Het is twee jaar later en Mw Thijssen is langzaam maar zeker erg achteruit gegaan.
De diabetes werd steeds moeilijker in te stellen. Ze zat op een gegeven moment op drie injecties per dag. 's Avonds voor het eten een middellang werkend, voor het slapen gaan een langwerkend (Lantus) en 's ochtends weer een korter werkend. Maar daarmee schommelde ze toch wel erg, en zat ze vaak nog hoog. Een keer had ze zelf bij gespoten, toen ze na het middageten de hele tijd hoog zat – ze heeft intussen geleerd om zelf bloedsuiker te prikken. Ze spoot om 15.00 uur en om 16.00 werd ze helemaal niet goed, ze begon te trillen en alles werd wazig. Gelukkig was haar man in de buurt.
Ze loopt wankel, ze zegt dat ze op watten loopt, zo voelt het. Laatst had ze zich gestoten aan haar enkel, maar dat de huid open was gegaan had ze pas een uur later gemerkt. Het rare is dat de voeten 's nachts spontaan gaan tintelen en prikken. Die staan trouwens ook continue strak van het vocht. Verder is het met hart wel redelijk stabiel gebleven.
De benauwdheid maakte haar bang, en dat werd eigenlijk alleen maar meer. Er is zuurstoftherapie voorgeschreven. Eerst was dat alleen maar op bepaalde momenten op de dag nodig, als ze zich had ingespannen. Nu heeft ze al sinds een half jaar meer dan 15 uur per dag zuurstof, via een concentrator, en de dosering is nu 4 liter per minuut, veel meer kan dat apparaat ook niet leveren. Alleen 's nachts mag ze het niet. Ze voelt stress, ze eet daardoor onregelmatig, ze heeft ook vaak geen zin om te eten. Maar met die diabetes moet ze wel en ze eet het dan toch maar op, maar het smaakt werkelijk nergens meer naar.
Ze is zo moe, niet alleen lichamelijk. Ze komt nergens meer en ze heeft eerlijk gezegd ook helemaal geen trek om de deur uit te gaan. De kleine stukjes die ze moet lopen in huis zijn al een hele inspanning.
Dat lopen een kwelling is, komt niet alleen door de benauwdheid, maar ook doordat ze steeds meer pijn in allerlei gewrichten heeft: de knieën, de heupen, de rug, de schouders alles doet pijn.
Ze slaapt nauwelijks meer een nacht goed door. De voeten prikken, ze heeft allerlei hartkloppingen 's nachts, ze slaapt onrustig en 's ochtends heeft ze het gevoel dat ze niet geslapen heeft.

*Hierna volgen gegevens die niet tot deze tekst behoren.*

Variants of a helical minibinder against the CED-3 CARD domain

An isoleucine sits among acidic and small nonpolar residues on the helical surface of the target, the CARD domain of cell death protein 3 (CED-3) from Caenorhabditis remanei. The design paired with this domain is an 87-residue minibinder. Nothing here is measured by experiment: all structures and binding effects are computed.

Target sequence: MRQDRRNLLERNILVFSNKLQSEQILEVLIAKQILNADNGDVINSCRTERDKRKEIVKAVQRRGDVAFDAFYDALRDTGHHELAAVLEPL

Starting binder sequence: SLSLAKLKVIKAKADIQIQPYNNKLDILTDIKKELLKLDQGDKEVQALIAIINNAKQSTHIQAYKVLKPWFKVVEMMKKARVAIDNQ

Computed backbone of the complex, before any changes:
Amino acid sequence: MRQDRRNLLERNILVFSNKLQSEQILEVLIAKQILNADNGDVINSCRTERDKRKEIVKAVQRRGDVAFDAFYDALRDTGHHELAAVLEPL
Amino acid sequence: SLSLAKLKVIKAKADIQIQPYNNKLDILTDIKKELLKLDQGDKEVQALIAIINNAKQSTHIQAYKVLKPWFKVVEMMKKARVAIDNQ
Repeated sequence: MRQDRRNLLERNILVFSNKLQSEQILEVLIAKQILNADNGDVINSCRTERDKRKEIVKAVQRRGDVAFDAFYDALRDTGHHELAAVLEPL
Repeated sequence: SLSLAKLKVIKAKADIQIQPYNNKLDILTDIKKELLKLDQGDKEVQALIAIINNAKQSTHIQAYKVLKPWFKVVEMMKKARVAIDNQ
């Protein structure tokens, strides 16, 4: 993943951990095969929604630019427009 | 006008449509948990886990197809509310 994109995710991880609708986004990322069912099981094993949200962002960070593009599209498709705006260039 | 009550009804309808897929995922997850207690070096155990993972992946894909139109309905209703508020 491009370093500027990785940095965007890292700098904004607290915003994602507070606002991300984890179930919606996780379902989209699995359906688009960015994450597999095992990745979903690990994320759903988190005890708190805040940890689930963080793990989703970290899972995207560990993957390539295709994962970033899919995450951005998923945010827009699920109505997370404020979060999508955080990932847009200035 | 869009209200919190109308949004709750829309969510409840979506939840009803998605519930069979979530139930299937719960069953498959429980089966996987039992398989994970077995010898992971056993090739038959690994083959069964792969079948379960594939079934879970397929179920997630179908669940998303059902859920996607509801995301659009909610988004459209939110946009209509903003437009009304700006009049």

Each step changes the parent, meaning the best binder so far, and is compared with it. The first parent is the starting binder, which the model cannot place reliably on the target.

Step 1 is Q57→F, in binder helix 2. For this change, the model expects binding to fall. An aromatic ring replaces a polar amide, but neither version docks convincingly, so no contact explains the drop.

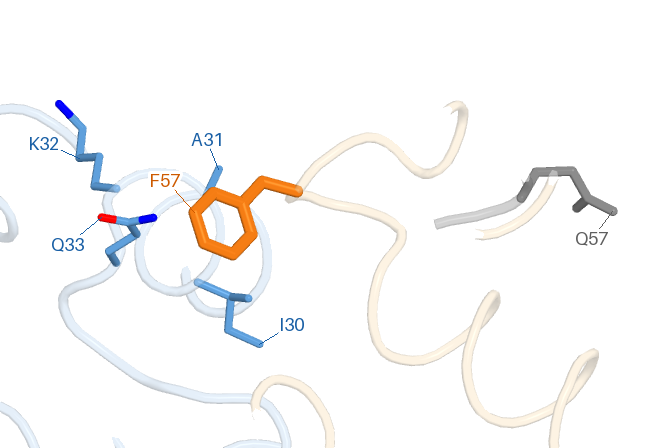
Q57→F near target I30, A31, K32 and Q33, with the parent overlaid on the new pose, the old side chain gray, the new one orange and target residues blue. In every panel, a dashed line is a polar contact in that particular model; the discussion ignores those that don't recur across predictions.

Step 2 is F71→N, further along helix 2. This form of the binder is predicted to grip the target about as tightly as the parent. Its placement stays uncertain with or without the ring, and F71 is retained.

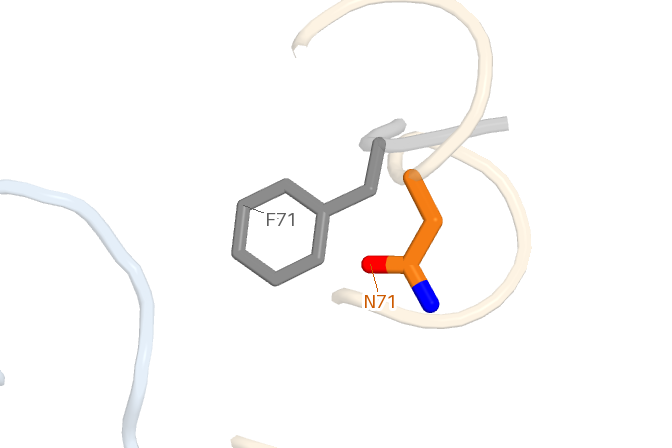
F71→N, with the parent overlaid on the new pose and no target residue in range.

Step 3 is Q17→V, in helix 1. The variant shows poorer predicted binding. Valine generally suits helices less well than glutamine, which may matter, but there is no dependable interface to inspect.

Hoofdpijn als een band om haar hoofd. Een gesprek voeren overdag wordt lastig. Ze kan zich niet concentreren. Puzzelen of TV-kijken houdt ze niet vol. Ze raakt de draad kwijt, kan verhalen niet goed volgen. Ze heeft de laatste twee weken het insulinevoorschrift en het controleren van de bloedsuikers niet goed meer gedaan. Ze spuit maar wat op de gok. Haar man is niet in staat om daarin iets te betekenen. De thuiszorg komt nu vier keer per dag.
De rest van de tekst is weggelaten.